Court Opinion

ID: 3320713
Source: CourtListenerOpinion
Date Created: 2016-07-05 17:38:19.699315+00
Date Added: 2024-06-11T12:40:37.069292
License: Public Domain

The right to maintain an action against a municipality for the recovery of damages for personal injuries resulting from defective highways, exists only by force of § 2020 of the General Statutes, which defines and limits the right and prescribes the conditions under which it may exist. One of these conditions is the giving to the municipality, within a prescribed time, of a written notice containing certain prescribed information. The giving of this notice is expressly made a condition precedent to any right of action. Until it is given no such right exists. The statute recognizes no equivalents, and it is not competent for the courts to extend the right given beyond the limits fixed by the General Assembly, or to create a right not contemplated by the legislature and contrary to its peremptory mandate. These principles, cogently expressed in Crocker v. Hartford, 66 Conn. 387, 390,34 A. 98, have  been recognized as the law of this State too long and repeatedly to permit of question now. *Page 276 Hoyle v. Putnam, 46 Conn. 56, 61; Fields v. Hartford  W. H.R. Co., 54 id. 9, 4 A. 105; Gardner v. New London, 63 Conn. 267, 28 A. 42; Breen
v. Cornwall, 73 Conn. 309, 312, 47 A. 322.

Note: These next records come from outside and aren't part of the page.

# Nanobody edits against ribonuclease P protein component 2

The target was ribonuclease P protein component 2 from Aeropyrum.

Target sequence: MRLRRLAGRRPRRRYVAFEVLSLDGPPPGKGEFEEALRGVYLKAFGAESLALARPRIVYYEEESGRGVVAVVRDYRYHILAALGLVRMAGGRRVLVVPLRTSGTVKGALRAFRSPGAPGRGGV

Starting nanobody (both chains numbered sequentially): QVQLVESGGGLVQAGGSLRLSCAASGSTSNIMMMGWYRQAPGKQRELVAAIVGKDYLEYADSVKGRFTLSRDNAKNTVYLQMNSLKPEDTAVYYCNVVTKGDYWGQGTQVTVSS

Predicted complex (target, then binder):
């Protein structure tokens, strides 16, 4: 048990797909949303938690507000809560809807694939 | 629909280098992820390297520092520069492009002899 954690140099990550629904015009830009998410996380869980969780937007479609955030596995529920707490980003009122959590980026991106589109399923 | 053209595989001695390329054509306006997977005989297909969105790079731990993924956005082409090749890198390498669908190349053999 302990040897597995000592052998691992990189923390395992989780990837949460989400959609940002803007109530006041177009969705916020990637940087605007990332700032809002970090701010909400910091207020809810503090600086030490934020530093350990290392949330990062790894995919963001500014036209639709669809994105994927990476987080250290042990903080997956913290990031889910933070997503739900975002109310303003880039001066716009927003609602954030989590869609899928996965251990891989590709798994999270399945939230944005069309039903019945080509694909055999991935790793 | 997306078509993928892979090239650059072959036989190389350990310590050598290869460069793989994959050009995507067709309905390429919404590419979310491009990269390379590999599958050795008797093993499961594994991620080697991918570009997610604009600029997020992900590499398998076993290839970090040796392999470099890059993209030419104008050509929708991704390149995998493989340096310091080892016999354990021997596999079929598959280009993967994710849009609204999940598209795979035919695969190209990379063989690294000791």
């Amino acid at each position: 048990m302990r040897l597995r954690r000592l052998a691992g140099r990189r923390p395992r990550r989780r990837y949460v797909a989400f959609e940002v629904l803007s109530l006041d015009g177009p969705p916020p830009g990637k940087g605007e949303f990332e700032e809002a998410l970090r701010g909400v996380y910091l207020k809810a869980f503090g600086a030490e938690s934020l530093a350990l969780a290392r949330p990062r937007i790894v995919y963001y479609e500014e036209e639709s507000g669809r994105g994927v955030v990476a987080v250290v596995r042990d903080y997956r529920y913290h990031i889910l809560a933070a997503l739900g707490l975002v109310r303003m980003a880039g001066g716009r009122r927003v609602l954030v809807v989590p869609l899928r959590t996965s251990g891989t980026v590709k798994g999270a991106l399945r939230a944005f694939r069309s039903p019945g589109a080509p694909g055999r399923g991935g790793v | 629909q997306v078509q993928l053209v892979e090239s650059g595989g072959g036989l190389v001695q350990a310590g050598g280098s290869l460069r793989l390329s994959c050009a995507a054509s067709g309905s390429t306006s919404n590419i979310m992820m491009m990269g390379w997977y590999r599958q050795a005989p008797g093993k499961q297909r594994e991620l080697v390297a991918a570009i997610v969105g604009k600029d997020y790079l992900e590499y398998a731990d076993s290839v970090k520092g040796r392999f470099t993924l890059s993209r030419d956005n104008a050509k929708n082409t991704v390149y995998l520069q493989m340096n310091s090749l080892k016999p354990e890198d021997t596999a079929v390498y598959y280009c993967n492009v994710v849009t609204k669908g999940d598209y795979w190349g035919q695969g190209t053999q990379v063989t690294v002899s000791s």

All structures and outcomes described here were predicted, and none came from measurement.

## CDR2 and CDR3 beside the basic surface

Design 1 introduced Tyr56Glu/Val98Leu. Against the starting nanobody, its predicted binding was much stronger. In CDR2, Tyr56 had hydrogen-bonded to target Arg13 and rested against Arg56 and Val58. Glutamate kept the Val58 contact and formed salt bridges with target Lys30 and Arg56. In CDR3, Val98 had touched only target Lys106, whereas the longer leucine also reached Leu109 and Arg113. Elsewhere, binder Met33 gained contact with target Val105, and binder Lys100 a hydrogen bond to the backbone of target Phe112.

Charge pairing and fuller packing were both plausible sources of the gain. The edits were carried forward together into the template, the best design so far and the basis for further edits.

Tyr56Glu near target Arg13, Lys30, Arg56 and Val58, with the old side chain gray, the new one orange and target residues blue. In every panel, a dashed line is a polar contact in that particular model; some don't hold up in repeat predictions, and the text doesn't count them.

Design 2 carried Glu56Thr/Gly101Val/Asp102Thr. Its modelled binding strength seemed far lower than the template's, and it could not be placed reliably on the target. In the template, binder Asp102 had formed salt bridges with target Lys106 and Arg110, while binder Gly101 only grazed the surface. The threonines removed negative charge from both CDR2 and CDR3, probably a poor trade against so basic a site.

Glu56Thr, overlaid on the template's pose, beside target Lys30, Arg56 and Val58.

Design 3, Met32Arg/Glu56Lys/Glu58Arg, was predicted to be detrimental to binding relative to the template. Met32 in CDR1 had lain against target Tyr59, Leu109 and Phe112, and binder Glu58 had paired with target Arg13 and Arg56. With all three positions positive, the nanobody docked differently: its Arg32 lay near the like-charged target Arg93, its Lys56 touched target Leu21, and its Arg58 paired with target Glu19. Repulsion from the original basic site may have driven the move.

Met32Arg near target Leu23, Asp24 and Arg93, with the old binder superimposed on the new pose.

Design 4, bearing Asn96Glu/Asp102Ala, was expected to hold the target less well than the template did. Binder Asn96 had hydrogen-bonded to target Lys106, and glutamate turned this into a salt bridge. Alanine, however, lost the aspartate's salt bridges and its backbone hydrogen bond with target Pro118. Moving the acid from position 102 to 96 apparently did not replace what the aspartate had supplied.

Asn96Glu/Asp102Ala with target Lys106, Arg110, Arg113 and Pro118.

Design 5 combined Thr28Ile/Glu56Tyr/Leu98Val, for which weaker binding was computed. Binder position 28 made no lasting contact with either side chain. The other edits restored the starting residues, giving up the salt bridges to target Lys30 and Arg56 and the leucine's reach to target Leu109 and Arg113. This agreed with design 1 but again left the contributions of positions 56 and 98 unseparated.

As the giving of the required notice was a condition precedent to a right of action, the plaintiff was under the necessity of alleging performance, and his complaint, without such allegation, was open to a demurrer as being insufficient. Gould on Pleading (4th Ed.), Chap. IV, § 13. See Bulkley v. Norwich  W. Ry. Co., 81 Conn. 284, 70 A. 1021.
   There is no error.
In this opinion the other judges concurred.